What is required: Your task is to restate word for word the lines in the material below, from the one with "HC Ile106 packs" up to and including the one with "HC Ile106Phe beside". Do not carry over the pictures.

Available records:
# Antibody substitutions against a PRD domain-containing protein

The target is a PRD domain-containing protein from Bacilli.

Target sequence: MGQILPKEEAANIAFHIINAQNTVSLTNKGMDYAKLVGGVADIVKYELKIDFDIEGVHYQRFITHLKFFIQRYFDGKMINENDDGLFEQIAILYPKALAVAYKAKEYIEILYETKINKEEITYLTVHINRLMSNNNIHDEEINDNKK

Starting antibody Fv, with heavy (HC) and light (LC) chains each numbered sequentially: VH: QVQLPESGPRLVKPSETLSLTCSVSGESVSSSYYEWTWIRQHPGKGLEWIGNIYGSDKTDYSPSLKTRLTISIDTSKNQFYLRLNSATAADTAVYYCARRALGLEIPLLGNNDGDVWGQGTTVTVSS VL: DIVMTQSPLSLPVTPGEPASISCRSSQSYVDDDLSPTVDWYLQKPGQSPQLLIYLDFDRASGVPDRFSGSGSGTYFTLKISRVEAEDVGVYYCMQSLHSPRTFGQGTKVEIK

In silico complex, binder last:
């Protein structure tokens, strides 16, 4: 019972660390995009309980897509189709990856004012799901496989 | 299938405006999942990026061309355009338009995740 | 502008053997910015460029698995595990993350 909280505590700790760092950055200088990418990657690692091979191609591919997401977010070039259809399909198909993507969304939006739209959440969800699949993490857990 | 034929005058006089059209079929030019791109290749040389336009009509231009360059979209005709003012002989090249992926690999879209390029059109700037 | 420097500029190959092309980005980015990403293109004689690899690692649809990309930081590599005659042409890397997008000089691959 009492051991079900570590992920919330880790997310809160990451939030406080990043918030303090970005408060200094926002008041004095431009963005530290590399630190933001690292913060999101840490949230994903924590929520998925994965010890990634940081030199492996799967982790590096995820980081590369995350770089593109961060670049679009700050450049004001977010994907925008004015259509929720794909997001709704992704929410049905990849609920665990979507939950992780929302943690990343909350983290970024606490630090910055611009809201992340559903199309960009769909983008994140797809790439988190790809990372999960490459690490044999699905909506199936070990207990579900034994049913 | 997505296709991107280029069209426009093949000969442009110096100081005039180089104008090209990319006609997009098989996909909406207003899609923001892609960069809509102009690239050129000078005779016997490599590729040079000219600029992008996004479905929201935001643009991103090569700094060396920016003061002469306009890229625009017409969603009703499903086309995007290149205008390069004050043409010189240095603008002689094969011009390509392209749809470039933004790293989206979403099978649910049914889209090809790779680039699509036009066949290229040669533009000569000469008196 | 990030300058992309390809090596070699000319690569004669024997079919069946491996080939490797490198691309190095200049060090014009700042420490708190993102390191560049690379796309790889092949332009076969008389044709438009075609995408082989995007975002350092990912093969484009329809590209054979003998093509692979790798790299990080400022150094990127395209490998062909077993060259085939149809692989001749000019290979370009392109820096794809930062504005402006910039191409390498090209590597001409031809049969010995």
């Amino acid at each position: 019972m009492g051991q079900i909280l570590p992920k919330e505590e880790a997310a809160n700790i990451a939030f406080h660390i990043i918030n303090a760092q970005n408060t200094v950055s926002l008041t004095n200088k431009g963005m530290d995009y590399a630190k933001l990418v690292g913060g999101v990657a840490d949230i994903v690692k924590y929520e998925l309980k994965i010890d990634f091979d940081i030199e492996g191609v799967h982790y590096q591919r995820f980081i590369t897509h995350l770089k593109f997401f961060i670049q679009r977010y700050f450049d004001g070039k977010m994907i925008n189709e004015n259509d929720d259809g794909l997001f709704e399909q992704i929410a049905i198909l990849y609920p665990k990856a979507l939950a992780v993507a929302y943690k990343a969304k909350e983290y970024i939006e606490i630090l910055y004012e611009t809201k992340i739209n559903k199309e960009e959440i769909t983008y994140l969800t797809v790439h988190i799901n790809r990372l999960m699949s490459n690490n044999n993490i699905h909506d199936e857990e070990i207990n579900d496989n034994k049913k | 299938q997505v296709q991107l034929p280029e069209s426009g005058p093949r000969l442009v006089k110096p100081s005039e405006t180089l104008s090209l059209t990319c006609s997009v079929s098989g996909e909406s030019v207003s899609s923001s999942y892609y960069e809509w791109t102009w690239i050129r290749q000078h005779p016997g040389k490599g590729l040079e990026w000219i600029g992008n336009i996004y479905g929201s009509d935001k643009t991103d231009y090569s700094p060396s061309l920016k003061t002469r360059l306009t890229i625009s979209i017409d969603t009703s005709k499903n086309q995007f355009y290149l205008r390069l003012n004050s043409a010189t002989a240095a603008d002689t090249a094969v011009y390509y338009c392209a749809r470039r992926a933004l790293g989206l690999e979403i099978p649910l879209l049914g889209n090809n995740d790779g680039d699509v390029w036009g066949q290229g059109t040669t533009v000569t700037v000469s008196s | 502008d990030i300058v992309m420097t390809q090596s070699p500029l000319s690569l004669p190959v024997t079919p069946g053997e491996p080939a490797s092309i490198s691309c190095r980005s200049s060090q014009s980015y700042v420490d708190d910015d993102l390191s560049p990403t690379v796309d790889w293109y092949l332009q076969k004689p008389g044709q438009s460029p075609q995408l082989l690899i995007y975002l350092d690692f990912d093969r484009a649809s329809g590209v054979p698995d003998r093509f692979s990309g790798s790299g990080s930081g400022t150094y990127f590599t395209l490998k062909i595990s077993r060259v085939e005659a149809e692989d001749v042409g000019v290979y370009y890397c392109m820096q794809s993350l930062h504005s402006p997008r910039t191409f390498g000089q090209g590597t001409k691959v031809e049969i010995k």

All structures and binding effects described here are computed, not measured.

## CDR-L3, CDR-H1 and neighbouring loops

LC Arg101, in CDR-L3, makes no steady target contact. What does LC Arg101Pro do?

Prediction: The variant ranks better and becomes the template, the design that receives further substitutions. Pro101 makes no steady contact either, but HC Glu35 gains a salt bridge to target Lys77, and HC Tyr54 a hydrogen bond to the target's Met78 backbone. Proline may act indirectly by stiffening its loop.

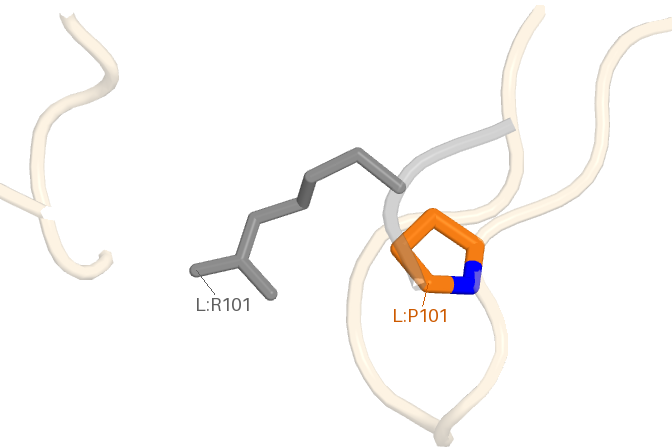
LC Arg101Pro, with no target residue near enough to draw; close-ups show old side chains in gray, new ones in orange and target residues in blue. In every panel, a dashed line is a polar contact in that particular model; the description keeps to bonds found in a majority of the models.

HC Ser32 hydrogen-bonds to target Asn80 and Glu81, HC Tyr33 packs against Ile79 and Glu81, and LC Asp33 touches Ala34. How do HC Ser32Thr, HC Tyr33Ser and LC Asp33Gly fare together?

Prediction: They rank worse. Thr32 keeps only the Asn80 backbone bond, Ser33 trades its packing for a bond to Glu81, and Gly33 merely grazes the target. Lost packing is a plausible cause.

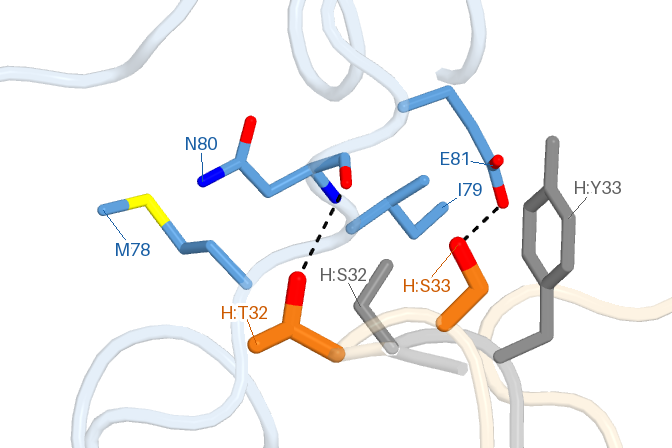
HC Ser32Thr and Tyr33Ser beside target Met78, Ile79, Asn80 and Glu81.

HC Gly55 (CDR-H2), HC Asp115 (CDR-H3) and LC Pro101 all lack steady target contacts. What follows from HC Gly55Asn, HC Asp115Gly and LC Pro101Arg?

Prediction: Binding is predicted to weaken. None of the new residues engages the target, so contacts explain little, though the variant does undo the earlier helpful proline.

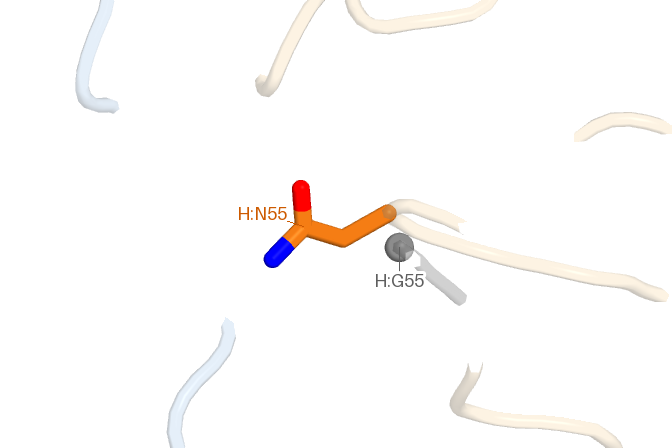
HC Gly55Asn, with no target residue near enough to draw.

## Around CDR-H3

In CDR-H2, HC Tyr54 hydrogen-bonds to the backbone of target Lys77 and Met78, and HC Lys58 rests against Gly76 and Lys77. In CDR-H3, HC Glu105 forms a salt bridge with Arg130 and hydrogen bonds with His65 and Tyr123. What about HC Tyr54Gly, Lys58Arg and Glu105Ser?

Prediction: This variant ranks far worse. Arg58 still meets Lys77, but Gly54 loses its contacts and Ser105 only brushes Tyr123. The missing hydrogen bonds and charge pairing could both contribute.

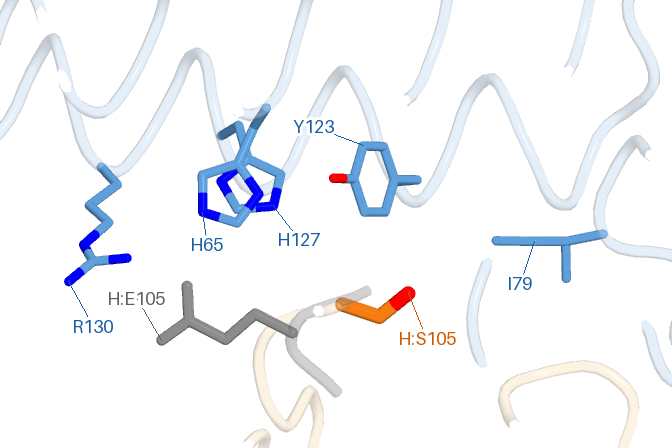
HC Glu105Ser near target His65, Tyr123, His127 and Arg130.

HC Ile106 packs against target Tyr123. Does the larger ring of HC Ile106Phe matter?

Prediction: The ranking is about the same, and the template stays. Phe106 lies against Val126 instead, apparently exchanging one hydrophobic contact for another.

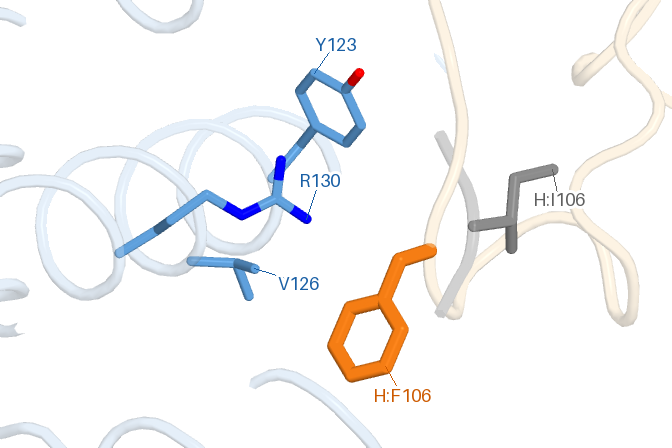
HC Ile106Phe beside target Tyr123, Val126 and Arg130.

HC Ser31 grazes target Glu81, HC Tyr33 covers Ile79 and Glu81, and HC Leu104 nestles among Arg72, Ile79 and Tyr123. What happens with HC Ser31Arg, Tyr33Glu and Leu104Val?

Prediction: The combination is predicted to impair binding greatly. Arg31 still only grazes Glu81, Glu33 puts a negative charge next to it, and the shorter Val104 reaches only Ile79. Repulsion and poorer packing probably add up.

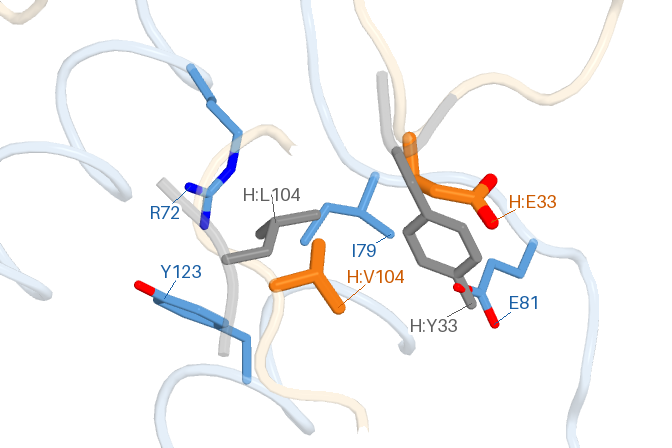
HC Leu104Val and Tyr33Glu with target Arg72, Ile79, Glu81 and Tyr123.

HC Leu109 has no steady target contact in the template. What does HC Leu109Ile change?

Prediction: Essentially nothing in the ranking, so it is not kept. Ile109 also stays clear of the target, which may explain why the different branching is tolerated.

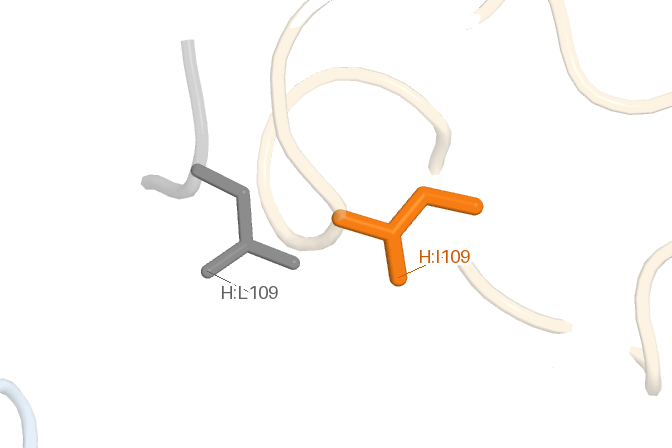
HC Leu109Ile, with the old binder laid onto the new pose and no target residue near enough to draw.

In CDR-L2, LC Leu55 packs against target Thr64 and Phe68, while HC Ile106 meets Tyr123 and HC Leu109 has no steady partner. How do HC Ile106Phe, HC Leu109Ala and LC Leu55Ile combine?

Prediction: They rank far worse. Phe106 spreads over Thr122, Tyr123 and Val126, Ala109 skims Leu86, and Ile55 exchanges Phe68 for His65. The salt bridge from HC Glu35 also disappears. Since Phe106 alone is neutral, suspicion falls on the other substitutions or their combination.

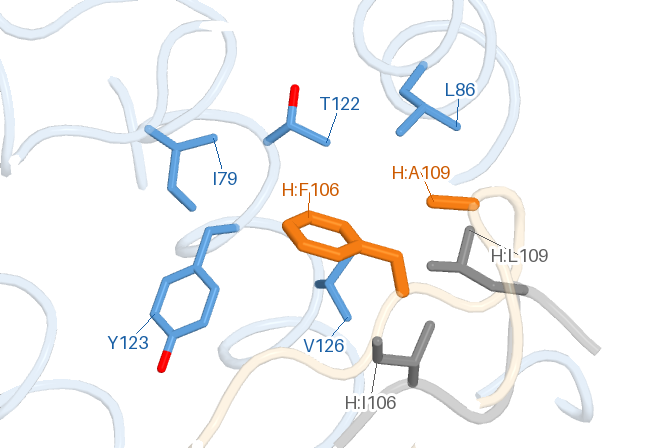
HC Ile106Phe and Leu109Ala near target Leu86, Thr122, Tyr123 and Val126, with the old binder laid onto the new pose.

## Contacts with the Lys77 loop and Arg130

Task response:
HC Ile106 packs against target Tyr123. Does the larger ring of HC Ile106Phe matter?

Prediction: The ranking is about the same, and the template stays. Phe106 lies against Val126 instead, apparently exchanging one hydrophobic contact for another.

HC Ile106Phe beside target Tyr123, Val126 and Arg130.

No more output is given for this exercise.